[Task item] Exactly the lines from the one containing "S58Y next to target E46." through the end of the records must be reproduced; leave out all pictures.

[Listed entries]
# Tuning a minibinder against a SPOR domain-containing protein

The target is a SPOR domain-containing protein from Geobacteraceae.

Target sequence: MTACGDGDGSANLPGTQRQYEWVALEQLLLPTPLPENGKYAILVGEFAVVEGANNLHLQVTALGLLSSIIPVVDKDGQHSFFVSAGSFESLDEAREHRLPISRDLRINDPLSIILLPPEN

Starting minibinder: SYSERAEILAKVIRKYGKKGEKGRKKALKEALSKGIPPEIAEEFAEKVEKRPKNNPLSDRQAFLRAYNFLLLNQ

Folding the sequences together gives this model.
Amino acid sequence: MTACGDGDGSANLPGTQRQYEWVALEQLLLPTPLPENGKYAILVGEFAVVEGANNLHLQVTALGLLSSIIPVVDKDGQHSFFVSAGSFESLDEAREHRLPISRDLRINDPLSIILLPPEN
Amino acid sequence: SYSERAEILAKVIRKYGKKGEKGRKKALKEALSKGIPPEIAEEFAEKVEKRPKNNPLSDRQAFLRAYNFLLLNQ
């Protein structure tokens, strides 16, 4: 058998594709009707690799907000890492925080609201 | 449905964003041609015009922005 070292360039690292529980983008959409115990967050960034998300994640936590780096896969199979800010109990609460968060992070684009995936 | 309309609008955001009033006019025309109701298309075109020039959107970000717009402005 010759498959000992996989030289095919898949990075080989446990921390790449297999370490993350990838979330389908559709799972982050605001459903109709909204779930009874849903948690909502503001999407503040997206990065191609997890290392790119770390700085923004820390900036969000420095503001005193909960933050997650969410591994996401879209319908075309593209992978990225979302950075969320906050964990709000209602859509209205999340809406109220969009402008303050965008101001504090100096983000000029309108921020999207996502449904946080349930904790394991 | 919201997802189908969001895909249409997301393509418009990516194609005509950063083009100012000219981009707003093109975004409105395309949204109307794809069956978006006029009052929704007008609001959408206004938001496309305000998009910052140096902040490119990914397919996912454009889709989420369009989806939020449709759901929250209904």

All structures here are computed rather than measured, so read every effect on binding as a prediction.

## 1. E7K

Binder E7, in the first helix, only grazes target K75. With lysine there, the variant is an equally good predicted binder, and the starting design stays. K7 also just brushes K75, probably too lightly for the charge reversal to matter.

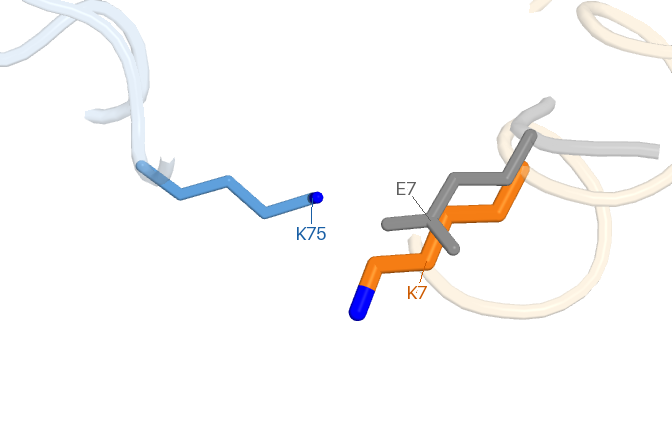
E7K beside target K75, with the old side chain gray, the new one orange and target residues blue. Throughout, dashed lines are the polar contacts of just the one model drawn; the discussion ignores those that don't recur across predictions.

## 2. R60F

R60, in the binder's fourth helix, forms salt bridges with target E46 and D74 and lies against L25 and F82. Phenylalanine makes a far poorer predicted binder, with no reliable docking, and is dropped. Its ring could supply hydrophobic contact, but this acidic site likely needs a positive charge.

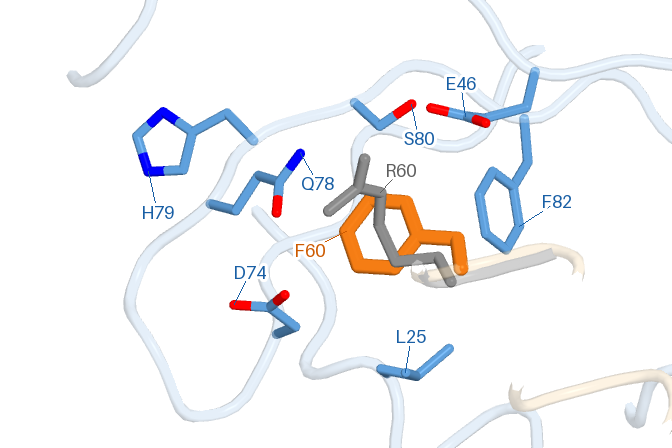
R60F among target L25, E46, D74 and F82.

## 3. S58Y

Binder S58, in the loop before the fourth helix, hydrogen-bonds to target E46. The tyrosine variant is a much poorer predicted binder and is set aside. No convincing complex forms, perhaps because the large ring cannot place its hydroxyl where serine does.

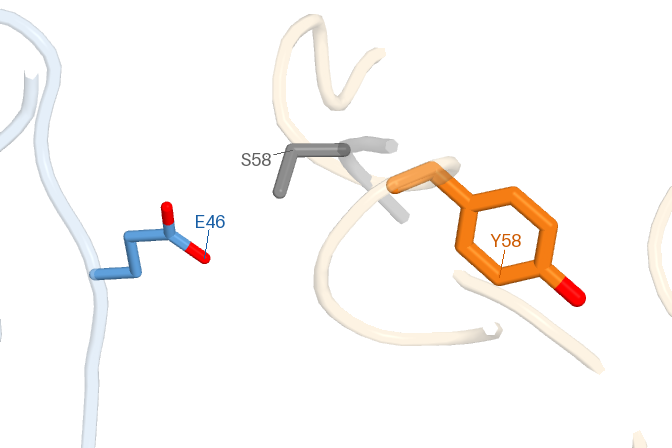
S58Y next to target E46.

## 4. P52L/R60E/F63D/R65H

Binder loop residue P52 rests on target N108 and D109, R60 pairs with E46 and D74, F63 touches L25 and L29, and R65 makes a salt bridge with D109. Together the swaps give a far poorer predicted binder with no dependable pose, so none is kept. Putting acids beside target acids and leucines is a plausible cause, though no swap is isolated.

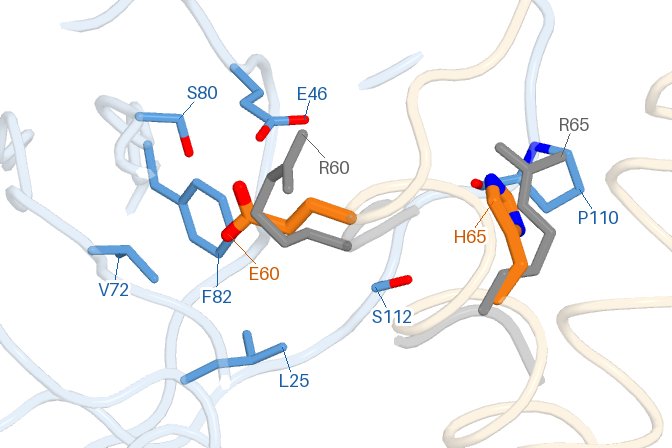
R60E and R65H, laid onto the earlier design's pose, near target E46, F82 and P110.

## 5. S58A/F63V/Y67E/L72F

[Solution below]
S58Y next to target E46.

## 4. P52L/R60E/F63D/R65H

Binder loop residue P52 rests on target N108 and D109, R60 pairs with E46 and D74, F63 touches L25 and L29, and R65 makes a salt bridge with D109. Together the swaps give a far poorer predicted binder with no dependable pose, so none is kept. Putting acids beside target acids and leucines is a plausible cause, though no swap is isolated.

R60E and R65H, laid onto the earlier design's pose, near target E46, F82 and P110.

## 5. S58A/F63V/Y67E/L72F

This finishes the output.